__Task statement__
Could you copy each line of the entries that contains "acid"?

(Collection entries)
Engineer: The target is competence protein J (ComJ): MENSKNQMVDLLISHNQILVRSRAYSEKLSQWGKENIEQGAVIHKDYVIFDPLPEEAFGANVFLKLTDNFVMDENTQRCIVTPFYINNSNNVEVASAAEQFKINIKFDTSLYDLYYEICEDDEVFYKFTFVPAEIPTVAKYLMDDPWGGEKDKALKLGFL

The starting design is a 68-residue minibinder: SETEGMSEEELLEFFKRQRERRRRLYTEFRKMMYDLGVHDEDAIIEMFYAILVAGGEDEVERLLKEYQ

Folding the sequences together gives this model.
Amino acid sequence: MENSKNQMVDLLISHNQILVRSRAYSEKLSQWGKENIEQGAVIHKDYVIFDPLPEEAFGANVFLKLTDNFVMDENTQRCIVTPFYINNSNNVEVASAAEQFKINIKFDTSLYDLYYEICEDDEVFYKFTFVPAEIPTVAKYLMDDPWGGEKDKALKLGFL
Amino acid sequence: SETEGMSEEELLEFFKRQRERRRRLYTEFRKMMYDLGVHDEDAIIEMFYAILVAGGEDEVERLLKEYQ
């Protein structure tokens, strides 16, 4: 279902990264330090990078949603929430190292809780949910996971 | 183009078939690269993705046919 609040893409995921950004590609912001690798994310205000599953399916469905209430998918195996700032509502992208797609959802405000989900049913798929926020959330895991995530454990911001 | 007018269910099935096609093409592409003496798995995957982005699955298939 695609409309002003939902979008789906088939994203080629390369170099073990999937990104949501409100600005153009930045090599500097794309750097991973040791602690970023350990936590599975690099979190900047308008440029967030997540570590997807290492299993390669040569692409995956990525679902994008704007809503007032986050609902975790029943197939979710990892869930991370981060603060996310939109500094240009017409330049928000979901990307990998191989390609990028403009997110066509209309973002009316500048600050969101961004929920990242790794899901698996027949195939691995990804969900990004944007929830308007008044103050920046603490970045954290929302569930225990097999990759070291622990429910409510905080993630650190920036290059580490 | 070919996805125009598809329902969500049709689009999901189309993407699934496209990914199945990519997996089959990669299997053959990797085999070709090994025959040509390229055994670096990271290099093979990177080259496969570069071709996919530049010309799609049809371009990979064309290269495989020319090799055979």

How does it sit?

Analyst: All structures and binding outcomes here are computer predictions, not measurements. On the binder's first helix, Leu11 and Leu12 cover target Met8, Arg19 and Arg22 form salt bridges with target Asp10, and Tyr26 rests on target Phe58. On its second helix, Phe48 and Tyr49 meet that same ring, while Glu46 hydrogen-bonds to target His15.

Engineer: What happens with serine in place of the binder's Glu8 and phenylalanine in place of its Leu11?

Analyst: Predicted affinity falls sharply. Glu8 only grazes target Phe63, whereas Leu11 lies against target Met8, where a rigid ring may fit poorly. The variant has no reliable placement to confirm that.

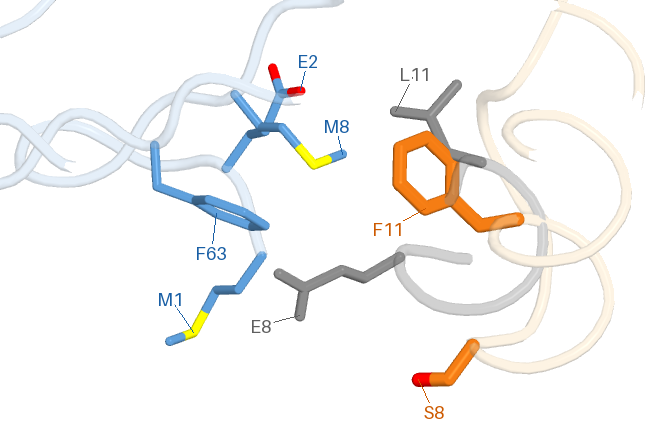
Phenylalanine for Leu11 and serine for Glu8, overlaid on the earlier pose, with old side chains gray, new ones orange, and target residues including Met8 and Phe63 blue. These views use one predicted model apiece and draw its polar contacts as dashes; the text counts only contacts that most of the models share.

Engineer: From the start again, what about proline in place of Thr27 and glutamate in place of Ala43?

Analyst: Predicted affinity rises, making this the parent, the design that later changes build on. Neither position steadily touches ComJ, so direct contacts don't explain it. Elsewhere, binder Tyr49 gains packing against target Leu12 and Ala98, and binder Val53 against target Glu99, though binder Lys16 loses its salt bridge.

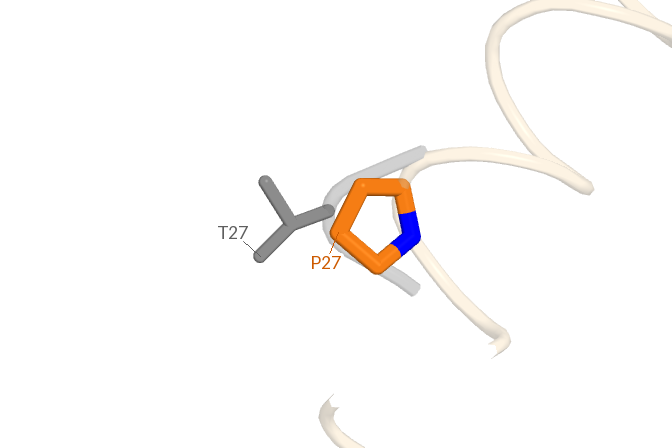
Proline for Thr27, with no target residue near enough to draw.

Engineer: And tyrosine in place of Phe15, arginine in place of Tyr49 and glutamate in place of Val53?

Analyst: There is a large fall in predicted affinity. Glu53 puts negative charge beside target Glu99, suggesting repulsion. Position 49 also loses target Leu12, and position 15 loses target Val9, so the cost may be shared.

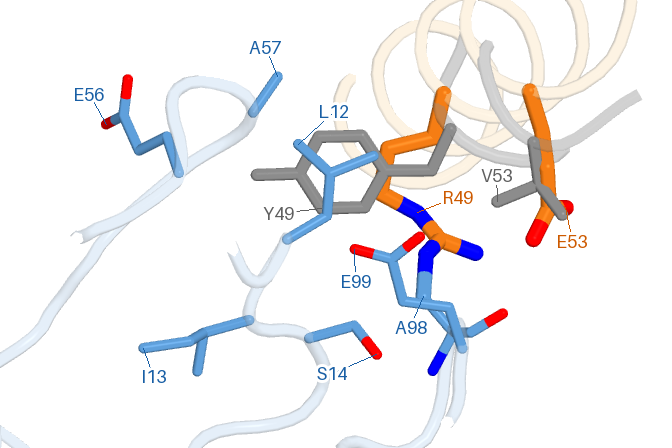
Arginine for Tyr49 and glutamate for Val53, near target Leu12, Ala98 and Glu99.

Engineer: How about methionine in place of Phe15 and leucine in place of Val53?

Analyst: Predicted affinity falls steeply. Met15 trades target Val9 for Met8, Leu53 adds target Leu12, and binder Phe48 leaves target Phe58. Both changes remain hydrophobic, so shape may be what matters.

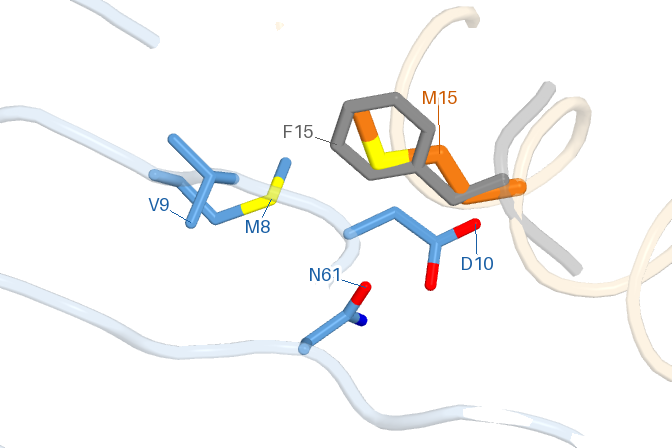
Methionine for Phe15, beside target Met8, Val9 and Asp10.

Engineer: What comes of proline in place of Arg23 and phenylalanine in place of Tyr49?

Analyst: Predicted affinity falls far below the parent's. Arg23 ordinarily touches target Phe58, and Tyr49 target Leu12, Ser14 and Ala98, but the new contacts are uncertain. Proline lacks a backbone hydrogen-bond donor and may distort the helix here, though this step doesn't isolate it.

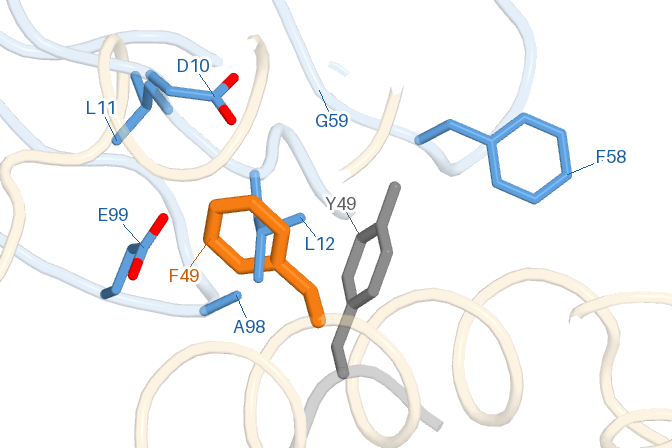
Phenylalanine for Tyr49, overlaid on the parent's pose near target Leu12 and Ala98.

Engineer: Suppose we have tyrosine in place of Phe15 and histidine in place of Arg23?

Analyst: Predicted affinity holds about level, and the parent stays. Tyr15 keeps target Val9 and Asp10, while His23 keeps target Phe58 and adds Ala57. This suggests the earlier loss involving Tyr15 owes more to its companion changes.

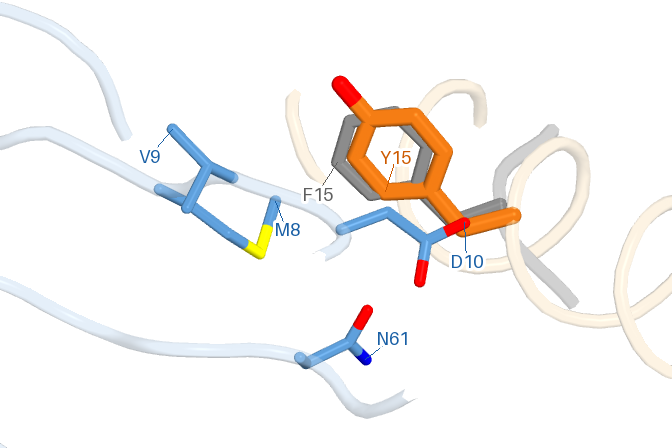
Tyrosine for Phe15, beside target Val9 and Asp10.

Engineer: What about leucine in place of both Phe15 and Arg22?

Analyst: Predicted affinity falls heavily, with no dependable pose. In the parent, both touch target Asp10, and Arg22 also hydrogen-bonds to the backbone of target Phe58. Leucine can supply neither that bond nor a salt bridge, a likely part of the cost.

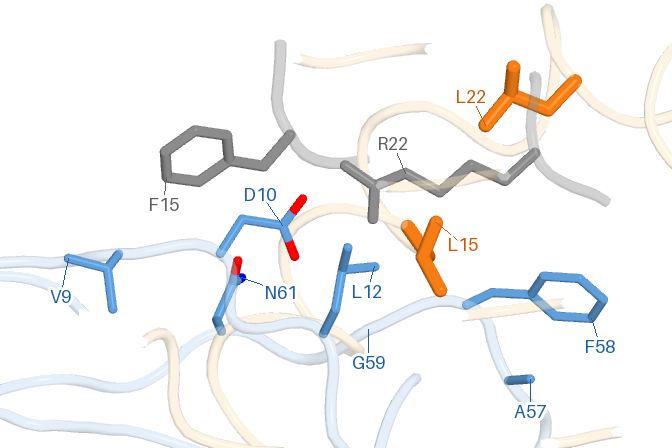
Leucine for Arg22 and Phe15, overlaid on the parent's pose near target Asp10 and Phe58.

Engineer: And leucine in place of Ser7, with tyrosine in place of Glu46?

__Expected answer__
Amino acid sequence: MENSKNQMVDLLISHNQILVRSRAYSEKLSQWGKENIEQGAVIHKDYVIFDPLPEEAFGANVFLKLTDNFVMDENTQRCIVTPFYINNSNNVEVASAAEQFKINIKFDTSLYDLYYEICEDDEVFYKFTFVPAEIPTVAKYLMDDPWGGEKDKALKLGFL
Amino acid sequence: SETEGMSEEELLEFFKRQRERRRRLYTEFRKMMYDLGVHDEDAIIEMFYAILVAGGEDEVERLLKEYQ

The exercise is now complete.